Attacks continued to be spread out on 13 July, as 46 were killed and 106 injured across Iraq. A car bomb was detonated at a mosque in Baghdad's Doura neighborhood late in the evening, killing 16 and injuring 27 others. An earlier blast at a soccer field in Jamiaa had killed 7 and left 11 others wounded. A suicide bomber attacked a funeral in Abarra, killing 4 policemen and a civilian, while injuring 11 other people. Bombings in Madain, Muqdadiyah and Baqubah killed a total of 8 people and wounded 23 others. A border guard was killed and at least 5 others injured after clashes broke out when gunmen tried to enter Iraq from neighboring Syria. Near Kirkuk, gunmen killed a soldier and injured another, while two a roadside blast injured two of their colleagues.
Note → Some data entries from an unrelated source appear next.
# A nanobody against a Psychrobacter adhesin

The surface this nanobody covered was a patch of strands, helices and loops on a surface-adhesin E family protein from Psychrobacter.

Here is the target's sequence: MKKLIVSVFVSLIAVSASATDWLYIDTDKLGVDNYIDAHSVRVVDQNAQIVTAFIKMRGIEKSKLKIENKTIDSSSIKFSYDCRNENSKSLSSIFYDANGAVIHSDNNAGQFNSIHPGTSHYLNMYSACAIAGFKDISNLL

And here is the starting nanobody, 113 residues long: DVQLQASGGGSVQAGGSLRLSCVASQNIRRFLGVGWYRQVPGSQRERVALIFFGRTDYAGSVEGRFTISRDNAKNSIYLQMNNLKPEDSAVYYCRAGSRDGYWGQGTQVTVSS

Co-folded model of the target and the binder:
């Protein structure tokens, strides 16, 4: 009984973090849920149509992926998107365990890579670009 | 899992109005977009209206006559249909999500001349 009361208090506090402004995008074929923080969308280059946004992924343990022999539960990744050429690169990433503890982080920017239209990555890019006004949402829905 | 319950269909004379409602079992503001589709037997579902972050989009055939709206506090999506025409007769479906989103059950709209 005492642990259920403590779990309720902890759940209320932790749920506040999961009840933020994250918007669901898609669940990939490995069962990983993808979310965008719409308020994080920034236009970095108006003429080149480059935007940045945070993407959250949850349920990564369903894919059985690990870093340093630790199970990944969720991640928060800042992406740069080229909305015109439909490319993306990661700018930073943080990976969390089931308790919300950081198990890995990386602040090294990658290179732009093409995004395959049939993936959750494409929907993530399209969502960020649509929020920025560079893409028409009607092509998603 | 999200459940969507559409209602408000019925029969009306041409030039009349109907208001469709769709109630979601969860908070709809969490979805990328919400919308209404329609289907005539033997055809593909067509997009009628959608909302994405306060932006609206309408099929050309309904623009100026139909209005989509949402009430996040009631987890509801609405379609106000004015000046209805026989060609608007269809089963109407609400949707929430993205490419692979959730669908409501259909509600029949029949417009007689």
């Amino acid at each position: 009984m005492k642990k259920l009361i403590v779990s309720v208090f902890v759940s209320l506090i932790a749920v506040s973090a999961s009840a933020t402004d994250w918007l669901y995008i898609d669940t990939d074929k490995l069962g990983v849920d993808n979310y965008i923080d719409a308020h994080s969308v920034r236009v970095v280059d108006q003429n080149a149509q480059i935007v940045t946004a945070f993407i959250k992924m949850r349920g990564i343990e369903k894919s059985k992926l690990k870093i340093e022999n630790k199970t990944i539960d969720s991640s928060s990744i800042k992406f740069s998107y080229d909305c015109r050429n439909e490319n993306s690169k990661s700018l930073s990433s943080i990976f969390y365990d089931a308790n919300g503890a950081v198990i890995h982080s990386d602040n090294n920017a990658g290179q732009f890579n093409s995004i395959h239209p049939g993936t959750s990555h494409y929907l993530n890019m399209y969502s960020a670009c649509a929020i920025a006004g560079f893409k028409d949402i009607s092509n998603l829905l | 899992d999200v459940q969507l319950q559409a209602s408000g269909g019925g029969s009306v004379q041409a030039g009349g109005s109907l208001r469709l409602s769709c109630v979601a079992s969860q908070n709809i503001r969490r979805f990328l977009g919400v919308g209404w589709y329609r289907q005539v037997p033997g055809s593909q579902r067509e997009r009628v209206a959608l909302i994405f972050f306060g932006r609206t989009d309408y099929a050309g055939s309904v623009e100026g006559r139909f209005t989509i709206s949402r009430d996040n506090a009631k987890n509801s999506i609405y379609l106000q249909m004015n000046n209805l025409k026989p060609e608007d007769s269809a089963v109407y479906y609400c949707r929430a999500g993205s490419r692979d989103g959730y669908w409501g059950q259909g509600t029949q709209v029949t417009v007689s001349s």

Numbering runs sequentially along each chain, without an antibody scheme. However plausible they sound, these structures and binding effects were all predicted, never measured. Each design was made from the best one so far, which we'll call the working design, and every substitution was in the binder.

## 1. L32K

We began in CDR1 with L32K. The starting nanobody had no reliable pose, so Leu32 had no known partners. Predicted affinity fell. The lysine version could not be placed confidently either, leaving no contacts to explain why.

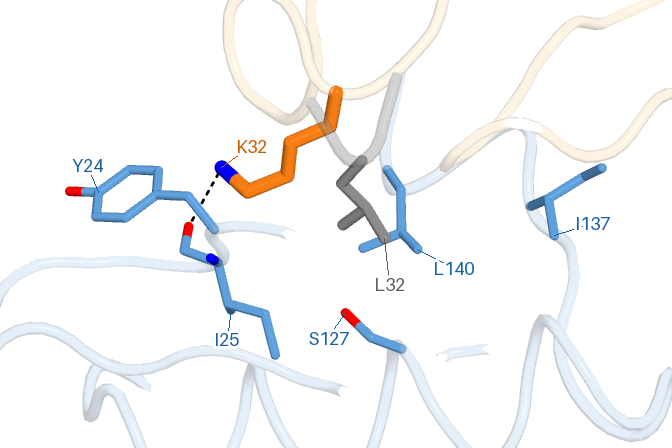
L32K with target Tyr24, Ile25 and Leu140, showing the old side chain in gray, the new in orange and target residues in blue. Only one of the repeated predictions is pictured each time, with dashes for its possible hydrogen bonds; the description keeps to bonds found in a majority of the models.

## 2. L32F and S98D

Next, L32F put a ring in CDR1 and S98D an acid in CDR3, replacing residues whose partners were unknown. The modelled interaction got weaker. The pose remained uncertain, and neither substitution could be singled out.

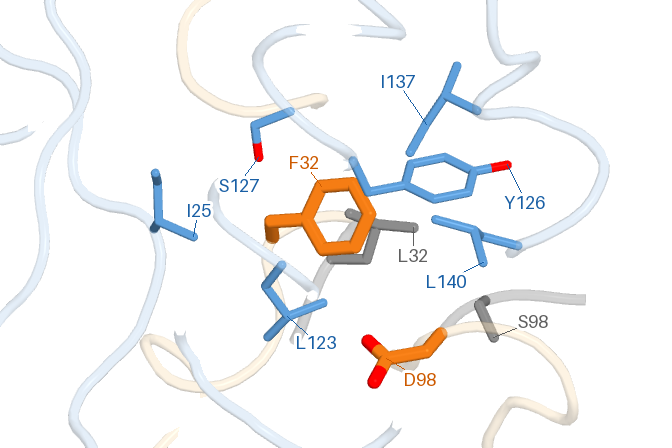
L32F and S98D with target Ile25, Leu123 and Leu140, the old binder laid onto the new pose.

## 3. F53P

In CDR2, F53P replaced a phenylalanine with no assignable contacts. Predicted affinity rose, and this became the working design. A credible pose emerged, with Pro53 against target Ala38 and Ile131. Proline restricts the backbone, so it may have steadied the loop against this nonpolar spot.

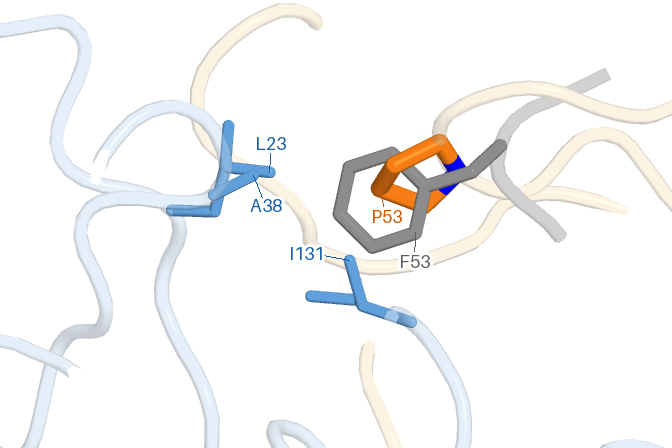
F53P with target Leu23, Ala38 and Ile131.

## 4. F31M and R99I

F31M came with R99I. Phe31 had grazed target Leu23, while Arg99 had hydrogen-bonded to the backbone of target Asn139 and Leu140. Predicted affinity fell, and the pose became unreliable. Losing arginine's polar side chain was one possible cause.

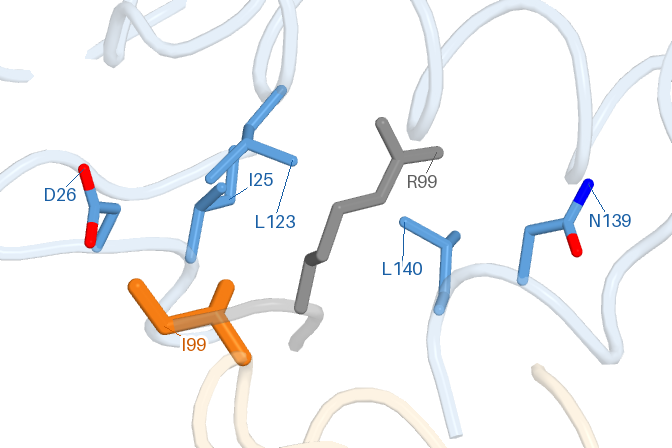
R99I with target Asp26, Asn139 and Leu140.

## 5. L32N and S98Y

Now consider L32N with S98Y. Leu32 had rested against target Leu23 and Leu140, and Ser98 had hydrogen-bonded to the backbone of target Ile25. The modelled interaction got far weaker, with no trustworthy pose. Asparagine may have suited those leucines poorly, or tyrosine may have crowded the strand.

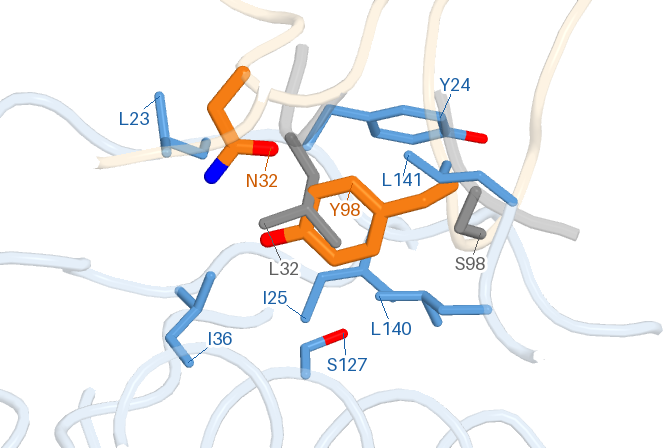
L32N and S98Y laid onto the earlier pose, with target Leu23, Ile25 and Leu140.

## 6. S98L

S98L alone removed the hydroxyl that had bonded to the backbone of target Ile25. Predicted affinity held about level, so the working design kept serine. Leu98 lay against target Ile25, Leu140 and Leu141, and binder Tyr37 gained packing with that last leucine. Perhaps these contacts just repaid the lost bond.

Seven more people were reported injured in the previous day's suicide bombing. Smaller bombings took place in Qayara, Abu Ghraib, Al-Karmah, Hib Hib, Iskandariyah, Wadi Hajar and Amiriyah Fallujah – at least 2 were killed and 16 others injured. Gunmen shot dead a vacationing lieutenant in Mosul, as well as two civilians in Musayyib and Tal Abta. A bomb exploded in front of the Turkish Airlines office in Basra, causing damage but no casualties.

Bakeries and restaurants packed with people at the end of the day's fasting were again the preferred target on 14 July, as another series of attacks spread across Iraq. A blast ripped through a bakery in Kirkuk, killing at least 11 civilians and injuring 68 others. Angry residents threw shoes and rocks at the provincial governor when he arrived to inspect the scene of the attack. Twelve people were killed and 25 others injured in a suicide bombing near a mosque in Musayyib. Three separate blasts struck near political offices in Basra, killing 9 and injuring 35 others. Also in the south, five were killed and 22 injured after a bomb tore through a marketplace in Nassiriyah, while a similar attack near a shrine in Kerbala killed 9 and wounded 22 others. In Mosul, bombings killed 8 people, including 6 police officers, and injured 3 others. Gunmen shot dead two policemen and two soldiers in separate attacks within the city. In the capital Baghdad, twin roadside blasts killed 8 civilians and left 28 others wounded. Gunmen shot dead two police officers and two civilians and injured three others. Similar attacks in Tikrit and Kirkuk left 6 Iraqi Army soldiers dead and 6 others injured. Roadside bombs in Salman Pak, Saniya, Hillah and Baqubah killed four people and left 12 others injured. A suicide bomber was the only casualty during an attack in Suwayra, while a government employee was injured by a sticky bomb in Samarra. Several people were reported injured after twin car bombings in the town of Dhi Qar. 14 July also marked the 55th anniversary of the coup which installed the former regime and Saddam Hussein in power.